What do school board members actually do? Here’s a guide before voting around KC on Tuesday
Local school boards have been in the news this year debating everything from school mask policies to banning books. There are 518 school districts with school boards in Missouri, and they all work to help govern local school districts. These board members represent communities and advocate for the education and achievement of young folks throughout Kansas City.
Before heading to the polls, here’s a refresher on what responsibilities and power school boards have and how they can impact your life.
What is a school board?
First, it’s important to understand that a school board (which is also known as a board of education) is a nonpartisan body of individuals who are elected to represent their community’s values and views for public schools in their school district, according to the National School Boards Association.
Folks who run for school board can be educators, business owners, parents or just community members who care about the local school district.
“The vast majority of school board members are not professional educators. So they come from all walks of life,” Missouri School Boards’ Association Deputy Executive Director Brent Ghan. MSBA is a non profit organization that supports school boards statewide through advocacy, policy support, legal help and general guidance.
In most Kansas City area school boards, members serve as volunteer representatives for a three-year term until it’s time for reelection. Once elected, first time school board members are required to go through 18.5 hours of training, where they learn about the roles and responsibilities of school board members, school finances, school laws and policy making, according to Ghan.
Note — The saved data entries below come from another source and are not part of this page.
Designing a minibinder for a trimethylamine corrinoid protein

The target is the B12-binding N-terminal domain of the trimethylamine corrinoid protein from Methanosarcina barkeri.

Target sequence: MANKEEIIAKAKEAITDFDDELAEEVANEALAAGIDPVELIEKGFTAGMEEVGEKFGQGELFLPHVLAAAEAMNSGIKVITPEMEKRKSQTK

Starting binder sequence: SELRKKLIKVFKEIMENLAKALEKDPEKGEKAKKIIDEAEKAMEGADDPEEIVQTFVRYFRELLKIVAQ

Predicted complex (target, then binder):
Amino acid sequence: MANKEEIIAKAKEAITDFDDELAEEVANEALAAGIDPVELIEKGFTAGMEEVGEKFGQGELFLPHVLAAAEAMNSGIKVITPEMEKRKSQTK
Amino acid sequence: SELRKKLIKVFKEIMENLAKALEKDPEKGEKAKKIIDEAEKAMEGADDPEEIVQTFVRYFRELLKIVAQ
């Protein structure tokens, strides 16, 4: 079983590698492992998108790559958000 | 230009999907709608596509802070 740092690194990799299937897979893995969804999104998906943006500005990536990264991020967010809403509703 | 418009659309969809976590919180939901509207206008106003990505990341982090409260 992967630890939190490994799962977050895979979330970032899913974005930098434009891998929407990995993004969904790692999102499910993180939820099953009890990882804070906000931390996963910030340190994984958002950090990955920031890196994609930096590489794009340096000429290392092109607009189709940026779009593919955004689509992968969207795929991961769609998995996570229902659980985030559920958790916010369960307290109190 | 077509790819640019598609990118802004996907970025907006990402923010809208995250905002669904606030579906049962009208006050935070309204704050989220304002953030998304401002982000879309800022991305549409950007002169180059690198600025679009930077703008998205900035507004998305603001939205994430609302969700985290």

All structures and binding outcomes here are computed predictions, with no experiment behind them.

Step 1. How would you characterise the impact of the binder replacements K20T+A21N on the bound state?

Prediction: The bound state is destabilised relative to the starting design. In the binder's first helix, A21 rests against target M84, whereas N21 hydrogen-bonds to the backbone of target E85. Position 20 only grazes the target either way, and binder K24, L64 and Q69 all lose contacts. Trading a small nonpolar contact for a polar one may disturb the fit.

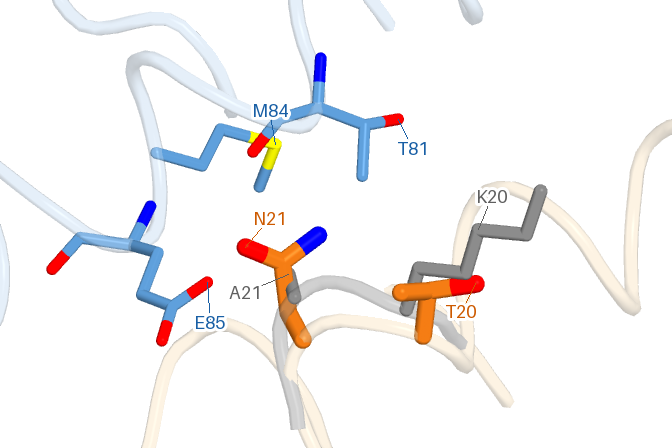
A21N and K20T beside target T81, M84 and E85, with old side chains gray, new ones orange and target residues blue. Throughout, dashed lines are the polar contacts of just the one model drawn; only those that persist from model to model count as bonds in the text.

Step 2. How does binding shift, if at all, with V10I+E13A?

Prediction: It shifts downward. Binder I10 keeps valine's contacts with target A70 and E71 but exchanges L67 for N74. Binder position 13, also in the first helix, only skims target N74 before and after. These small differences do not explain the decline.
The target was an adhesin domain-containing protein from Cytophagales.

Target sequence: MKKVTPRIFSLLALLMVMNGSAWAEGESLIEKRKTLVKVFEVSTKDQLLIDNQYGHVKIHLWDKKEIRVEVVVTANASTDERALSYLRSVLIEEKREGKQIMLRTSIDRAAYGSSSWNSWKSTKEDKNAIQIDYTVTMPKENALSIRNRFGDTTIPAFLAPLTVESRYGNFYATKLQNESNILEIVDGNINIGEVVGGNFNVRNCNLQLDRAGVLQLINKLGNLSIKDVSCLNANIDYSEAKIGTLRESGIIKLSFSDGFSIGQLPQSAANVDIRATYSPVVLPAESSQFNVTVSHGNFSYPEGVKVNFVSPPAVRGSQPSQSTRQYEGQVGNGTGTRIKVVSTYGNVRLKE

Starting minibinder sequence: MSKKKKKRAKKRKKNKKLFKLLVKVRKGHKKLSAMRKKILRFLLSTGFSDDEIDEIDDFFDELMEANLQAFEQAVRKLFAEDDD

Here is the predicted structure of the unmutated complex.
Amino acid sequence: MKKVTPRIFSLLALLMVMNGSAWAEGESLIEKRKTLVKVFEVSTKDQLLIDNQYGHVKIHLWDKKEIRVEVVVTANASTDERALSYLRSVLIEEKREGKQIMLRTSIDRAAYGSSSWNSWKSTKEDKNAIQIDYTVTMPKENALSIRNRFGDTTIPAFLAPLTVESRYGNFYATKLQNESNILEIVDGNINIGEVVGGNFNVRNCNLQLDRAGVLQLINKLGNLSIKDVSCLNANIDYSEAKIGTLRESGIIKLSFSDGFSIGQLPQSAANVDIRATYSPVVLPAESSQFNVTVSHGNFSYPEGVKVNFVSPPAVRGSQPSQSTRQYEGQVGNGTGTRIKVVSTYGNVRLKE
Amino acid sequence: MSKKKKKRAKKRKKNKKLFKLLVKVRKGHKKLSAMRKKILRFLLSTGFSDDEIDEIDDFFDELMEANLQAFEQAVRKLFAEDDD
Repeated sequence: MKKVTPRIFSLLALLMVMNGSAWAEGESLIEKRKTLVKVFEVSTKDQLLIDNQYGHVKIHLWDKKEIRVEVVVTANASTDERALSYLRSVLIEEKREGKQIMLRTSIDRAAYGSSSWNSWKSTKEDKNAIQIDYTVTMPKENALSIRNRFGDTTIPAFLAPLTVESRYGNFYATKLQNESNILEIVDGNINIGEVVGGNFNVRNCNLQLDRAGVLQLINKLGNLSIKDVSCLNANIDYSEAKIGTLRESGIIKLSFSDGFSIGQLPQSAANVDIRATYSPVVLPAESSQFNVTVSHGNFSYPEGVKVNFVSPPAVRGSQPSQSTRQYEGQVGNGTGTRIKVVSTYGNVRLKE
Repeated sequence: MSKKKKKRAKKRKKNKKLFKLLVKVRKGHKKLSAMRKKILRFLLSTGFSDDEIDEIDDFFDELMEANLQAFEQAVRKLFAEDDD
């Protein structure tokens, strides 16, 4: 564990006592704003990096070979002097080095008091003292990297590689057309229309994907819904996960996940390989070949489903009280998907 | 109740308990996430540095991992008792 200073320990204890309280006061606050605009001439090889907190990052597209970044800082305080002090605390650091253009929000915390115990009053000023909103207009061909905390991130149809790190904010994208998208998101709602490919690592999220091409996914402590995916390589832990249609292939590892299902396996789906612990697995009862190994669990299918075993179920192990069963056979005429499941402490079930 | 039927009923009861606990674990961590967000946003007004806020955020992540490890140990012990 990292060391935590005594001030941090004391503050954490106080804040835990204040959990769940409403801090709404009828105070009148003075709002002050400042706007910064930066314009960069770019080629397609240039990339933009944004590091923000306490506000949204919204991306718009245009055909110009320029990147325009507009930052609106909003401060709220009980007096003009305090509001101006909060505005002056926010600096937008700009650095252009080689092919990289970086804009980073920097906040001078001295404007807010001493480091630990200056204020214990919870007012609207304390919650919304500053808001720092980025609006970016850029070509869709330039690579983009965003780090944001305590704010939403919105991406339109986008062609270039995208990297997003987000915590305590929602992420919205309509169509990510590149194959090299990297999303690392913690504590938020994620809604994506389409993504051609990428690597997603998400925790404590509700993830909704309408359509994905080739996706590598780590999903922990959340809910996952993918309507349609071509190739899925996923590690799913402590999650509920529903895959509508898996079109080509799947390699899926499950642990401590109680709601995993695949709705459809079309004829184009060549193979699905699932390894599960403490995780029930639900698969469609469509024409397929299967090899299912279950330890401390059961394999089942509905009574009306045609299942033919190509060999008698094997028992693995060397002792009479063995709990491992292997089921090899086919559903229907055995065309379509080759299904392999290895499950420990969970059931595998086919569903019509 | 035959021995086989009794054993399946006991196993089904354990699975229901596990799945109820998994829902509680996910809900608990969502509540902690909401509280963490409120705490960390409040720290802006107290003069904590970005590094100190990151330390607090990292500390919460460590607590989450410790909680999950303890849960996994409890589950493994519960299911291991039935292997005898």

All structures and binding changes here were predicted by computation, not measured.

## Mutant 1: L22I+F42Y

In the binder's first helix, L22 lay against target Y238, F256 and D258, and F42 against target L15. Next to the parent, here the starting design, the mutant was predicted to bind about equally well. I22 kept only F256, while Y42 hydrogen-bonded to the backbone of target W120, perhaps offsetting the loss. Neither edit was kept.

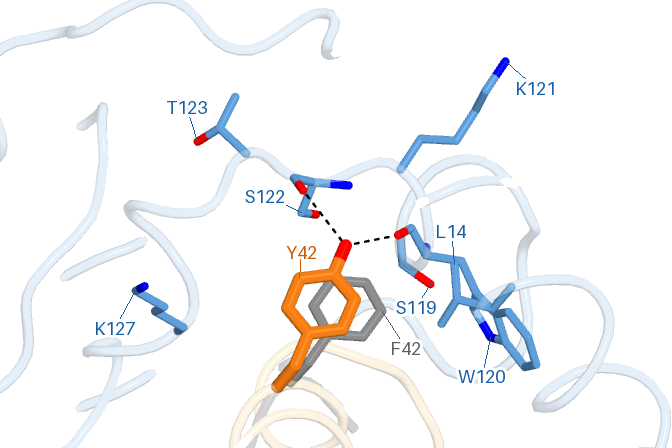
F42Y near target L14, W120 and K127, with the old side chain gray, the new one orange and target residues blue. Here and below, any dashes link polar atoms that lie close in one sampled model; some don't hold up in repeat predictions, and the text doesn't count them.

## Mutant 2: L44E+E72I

What are school boards responsible for?
According to the MSBA, the main objectives of a school board are to set goals for the district, develop and approve policies for the schools, hire, supervise and evaluate the superintendent and approve budgets set by the superintendent. School boards are not in charge of any actual school management or day-to-day operations. The policies they are in charge of can range from fiscal management to rules around student discipline.
“We recommend that they be very involved in advocacy work, that they be strong advocates for their local school districts,” Ghan said. “School board members need to be in close communication with legislators because the laws that they pass have a direct impact on our school district.”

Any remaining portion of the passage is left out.